I lean down, close enough to see the tiny flecks of amber in her brown eyes.
“Yeah?”
“This probably isn’t a good idea.”
Her heart is beating harder now. Or maybe that’s mine. Hell, I’d wager it’s both.
“Probably not.”
And then I kiss her.
Soft at first. Testing.
But when she exhales this quiet, desperate sound—half sigh, half surrender—I lose it.
The taste of her is pure sin and cinnamon sugar.
Her hands clutch the lapels of my coat, pulling me closer, and I growl low in my throat because, fuck, this woman is everything I didn’t know I was missing.
For a second—maybe two—I forget about everything.
The app. The date contract. The holidays. The gala. The ridiculous fate-twisting magic that shoved us together.
It’s just us.
Her heartbeat against my chest.
My mouth devouring her soft little sounds.
The world fading to snow and heat.
When I finally pull back, we’re both breathing hard, our foreheads still touching.
“Eb,” she whispers, shaky. “You can’t just?—”
“I know,” I cut in gently. “But I needed to.”
Her brow furrows. “Needed to what?”
“To prove to myself this isn’t a mistake.”
She blinks up at me, uncertainty flickering in her gaze.

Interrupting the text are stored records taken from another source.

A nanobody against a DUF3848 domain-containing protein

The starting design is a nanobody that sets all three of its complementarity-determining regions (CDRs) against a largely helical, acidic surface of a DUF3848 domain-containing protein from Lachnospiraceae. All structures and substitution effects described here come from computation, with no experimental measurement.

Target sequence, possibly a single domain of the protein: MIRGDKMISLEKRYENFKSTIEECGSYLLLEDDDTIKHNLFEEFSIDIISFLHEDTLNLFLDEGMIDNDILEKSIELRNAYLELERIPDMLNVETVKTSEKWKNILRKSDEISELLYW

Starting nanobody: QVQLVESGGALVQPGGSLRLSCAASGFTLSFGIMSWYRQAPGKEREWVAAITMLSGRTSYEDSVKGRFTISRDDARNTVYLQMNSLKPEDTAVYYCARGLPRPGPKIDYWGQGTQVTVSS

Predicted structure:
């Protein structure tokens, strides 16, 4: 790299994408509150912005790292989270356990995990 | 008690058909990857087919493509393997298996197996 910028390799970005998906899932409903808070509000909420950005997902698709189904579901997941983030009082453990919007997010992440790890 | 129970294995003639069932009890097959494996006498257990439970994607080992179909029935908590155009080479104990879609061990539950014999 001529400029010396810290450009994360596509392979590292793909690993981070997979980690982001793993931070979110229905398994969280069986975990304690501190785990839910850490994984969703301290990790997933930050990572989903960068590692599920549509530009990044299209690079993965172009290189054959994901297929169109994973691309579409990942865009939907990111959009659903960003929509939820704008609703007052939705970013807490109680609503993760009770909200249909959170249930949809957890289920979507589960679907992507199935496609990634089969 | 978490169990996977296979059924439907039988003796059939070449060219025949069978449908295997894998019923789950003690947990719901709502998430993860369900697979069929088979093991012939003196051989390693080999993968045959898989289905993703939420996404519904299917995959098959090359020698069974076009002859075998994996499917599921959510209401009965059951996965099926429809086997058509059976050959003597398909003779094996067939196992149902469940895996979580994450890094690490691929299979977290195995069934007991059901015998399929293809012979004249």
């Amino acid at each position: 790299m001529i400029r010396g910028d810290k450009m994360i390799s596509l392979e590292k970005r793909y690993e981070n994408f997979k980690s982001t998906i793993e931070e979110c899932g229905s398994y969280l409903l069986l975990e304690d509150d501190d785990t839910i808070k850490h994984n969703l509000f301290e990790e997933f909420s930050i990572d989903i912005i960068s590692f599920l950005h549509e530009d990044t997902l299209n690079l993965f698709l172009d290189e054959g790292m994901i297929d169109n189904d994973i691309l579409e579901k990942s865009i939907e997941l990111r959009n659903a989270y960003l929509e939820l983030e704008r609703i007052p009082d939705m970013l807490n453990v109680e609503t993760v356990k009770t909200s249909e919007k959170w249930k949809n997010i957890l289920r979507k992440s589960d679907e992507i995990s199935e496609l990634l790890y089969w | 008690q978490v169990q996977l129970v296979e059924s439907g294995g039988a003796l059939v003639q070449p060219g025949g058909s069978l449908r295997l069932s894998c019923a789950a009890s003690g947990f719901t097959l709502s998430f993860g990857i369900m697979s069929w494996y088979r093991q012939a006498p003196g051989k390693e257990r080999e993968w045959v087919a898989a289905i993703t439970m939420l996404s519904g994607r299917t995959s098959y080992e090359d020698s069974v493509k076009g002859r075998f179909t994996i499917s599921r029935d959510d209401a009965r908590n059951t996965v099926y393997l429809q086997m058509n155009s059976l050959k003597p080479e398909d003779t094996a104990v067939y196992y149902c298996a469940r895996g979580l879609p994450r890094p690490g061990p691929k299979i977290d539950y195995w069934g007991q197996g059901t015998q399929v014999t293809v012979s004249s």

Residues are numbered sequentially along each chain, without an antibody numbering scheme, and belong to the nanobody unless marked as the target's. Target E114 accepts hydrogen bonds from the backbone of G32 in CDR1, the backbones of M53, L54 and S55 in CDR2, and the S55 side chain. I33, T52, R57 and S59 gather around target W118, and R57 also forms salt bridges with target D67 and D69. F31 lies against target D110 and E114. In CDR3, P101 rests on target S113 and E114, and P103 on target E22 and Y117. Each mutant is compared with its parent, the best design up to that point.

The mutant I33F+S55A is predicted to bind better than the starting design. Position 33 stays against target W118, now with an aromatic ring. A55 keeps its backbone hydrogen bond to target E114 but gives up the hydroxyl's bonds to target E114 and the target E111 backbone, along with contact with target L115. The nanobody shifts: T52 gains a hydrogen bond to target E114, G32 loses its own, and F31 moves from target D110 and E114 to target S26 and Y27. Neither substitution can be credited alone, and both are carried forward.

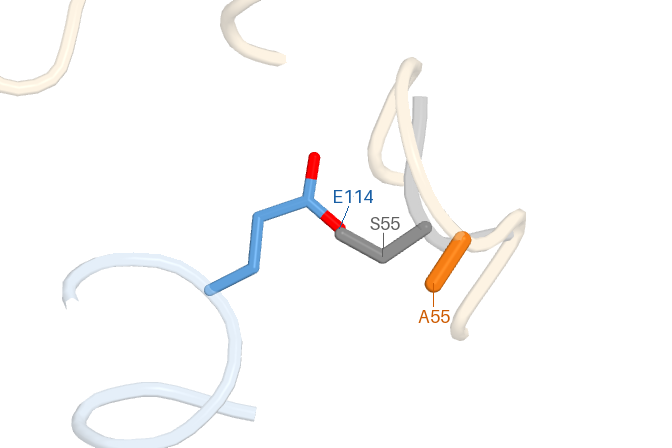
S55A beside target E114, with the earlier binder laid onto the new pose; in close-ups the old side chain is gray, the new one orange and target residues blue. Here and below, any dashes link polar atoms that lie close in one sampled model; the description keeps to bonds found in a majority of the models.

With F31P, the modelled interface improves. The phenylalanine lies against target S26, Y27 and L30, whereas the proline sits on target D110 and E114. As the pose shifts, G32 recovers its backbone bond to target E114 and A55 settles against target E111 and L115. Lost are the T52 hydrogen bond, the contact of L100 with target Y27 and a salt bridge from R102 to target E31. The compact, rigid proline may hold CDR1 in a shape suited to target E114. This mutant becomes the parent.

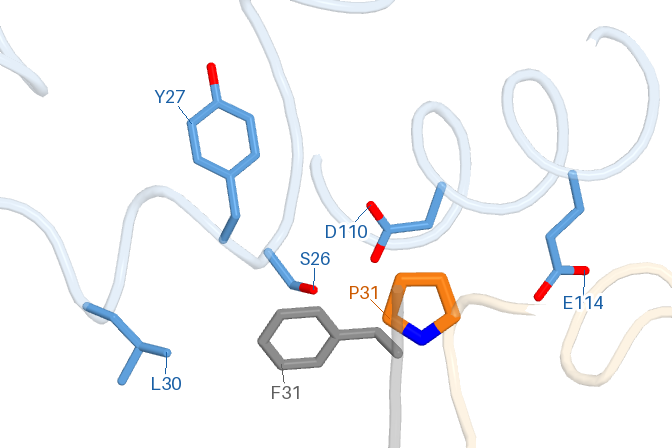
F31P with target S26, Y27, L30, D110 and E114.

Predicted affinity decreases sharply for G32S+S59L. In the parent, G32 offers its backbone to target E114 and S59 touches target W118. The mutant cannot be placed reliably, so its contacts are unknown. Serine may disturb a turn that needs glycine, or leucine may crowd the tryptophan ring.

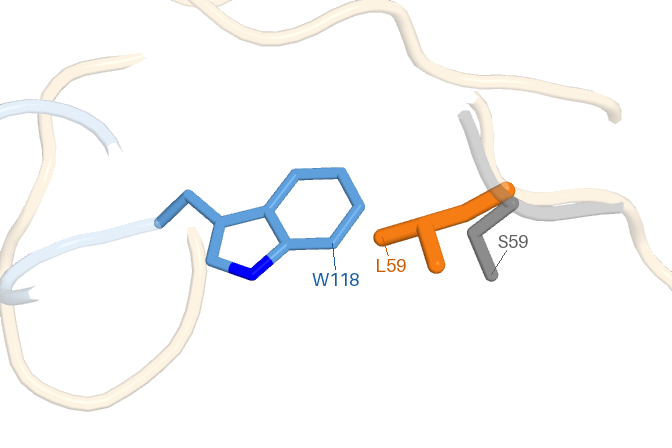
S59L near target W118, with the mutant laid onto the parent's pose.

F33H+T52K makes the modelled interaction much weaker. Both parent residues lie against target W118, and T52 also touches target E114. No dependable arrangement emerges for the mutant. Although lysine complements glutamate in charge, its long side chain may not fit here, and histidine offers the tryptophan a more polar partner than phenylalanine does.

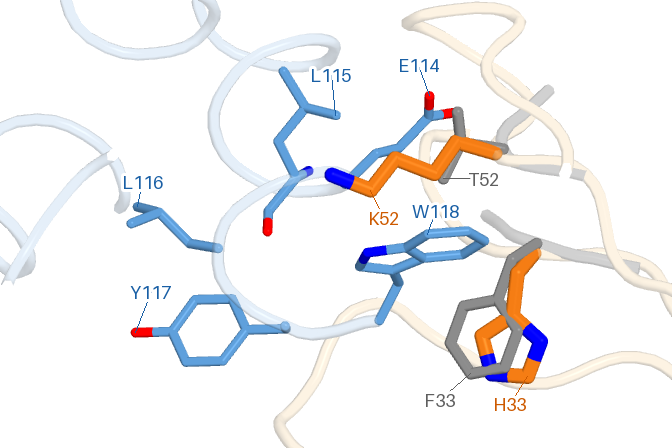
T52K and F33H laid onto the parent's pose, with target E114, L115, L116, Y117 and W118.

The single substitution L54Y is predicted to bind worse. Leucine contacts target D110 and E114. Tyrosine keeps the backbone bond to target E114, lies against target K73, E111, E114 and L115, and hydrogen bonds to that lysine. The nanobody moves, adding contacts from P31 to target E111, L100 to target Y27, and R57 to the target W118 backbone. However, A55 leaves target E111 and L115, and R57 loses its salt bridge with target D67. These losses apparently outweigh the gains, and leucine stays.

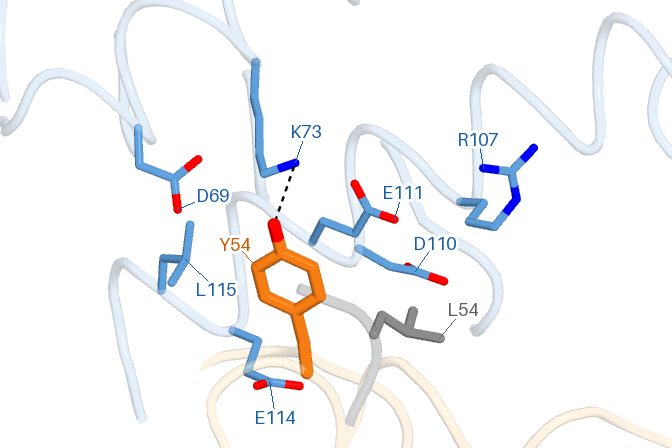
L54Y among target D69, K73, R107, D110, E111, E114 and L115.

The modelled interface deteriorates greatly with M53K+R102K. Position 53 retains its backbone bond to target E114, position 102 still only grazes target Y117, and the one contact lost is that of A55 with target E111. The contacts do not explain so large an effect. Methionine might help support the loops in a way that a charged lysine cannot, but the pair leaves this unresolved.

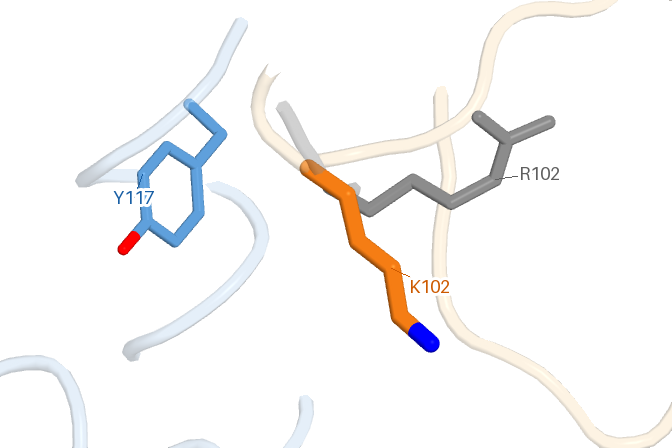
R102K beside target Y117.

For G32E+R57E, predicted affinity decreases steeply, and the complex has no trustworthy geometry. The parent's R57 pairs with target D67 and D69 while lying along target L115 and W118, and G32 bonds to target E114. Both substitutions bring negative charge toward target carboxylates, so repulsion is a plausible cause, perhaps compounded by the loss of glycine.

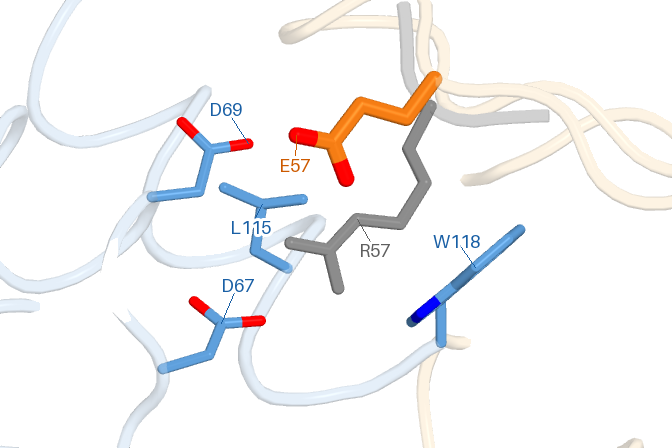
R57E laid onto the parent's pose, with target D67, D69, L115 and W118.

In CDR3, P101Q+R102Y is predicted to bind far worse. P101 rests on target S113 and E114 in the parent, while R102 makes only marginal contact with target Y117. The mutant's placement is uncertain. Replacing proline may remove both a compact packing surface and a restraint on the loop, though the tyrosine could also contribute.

Then she takes a step back, wrapping her coat tighter.
“Don’t make promises you can’t keep, Rogers,” she says quietly. “I’ve heard enough of those for one lifetime.”
Her words sting, but I deserve that.
“I’m not like the others, Marigold.”
“Maybe not,” she says, frowning softly. “But I’ve learned not to trust sudden changes of heart—especially when they come with a billion-dollar grimace and a Badger growl.”